Segment Start: LISTED ENTRIES

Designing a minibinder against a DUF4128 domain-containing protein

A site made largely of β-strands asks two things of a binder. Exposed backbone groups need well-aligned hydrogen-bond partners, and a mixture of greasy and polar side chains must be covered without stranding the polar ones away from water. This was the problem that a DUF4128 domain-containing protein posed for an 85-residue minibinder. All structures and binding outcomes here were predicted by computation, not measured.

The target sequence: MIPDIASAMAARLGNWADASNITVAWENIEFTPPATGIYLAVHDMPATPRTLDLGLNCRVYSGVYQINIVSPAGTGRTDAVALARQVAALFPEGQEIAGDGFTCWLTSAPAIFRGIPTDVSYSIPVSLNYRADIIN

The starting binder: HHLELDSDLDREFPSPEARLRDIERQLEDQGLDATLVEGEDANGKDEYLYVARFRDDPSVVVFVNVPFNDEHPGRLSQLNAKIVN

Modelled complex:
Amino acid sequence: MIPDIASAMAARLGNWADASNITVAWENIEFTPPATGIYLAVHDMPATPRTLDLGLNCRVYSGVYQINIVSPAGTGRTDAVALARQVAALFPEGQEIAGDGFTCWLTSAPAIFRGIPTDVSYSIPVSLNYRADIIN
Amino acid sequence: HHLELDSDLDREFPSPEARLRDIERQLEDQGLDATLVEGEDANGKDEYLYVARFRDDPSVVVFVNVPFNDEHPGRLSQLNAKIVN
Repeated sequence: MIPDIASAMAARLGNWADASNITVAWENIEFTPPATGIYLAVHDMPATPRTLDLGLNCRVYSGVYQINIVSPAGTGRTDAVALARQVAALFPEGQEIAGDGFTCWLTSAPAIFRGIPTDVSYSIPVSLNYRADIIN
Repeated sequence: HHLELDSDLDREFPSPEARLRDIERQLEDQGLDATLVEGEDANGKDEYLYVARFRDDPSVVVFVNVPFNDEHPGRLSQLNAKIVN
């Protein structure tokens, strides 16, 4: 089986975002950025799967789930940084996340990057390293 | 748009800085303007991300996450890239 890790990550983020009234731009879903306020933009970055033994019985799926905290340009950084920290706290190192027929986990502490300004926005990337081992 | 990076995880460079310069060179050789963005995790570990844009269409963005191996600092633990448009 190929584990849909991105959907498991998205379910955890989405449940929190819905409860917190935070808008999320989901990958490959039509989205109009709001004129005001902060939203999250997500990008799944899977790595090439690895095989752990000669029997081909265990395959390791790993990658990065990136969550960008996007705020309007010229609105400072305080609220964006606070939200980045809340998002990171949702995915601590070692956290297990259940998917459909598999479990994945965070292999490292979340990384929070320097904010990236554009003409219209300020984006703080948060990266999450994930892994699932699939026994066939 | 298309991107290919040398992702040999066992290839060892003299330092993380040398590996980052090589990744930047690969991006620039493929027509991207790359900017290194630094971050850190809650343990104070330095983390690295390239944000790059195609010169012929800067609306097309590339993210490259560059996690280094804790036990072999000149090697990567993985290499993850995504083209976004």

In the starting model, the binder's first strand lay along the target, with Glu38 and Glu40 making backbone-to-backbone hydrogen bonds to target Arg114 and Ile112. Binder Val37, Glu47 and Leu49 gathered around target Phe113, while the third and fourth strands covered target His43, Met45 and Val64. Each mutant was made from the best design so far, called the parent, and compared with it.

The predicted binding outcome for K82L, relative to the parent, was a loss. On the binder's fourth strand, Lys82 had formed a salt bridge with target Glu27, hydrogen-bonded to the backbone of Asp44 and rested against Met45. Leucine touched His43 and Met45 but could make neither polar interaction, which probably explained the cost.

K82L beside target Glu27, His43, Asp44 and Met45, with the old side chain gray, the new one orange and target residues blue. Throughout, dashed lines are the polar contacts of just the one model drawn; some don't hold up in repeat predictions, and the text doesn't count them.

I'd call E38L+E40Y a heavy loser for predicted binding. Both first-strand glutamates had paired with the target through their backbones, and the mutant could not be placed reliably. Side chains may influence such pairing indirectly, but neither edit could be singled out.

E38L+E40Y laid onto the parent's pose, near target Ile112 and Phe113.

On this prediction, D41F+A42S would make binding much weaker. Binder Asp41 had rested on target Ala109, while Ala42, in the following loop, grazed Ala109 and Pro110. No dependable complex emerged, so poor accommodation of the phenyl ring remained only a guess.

Segment End: LISTED ENTRIES

#### [WHAT IS NEEDED]
Say the number of lines in the listing that hold "domain", with no added words.

#### [WORKED SOLUTION]
2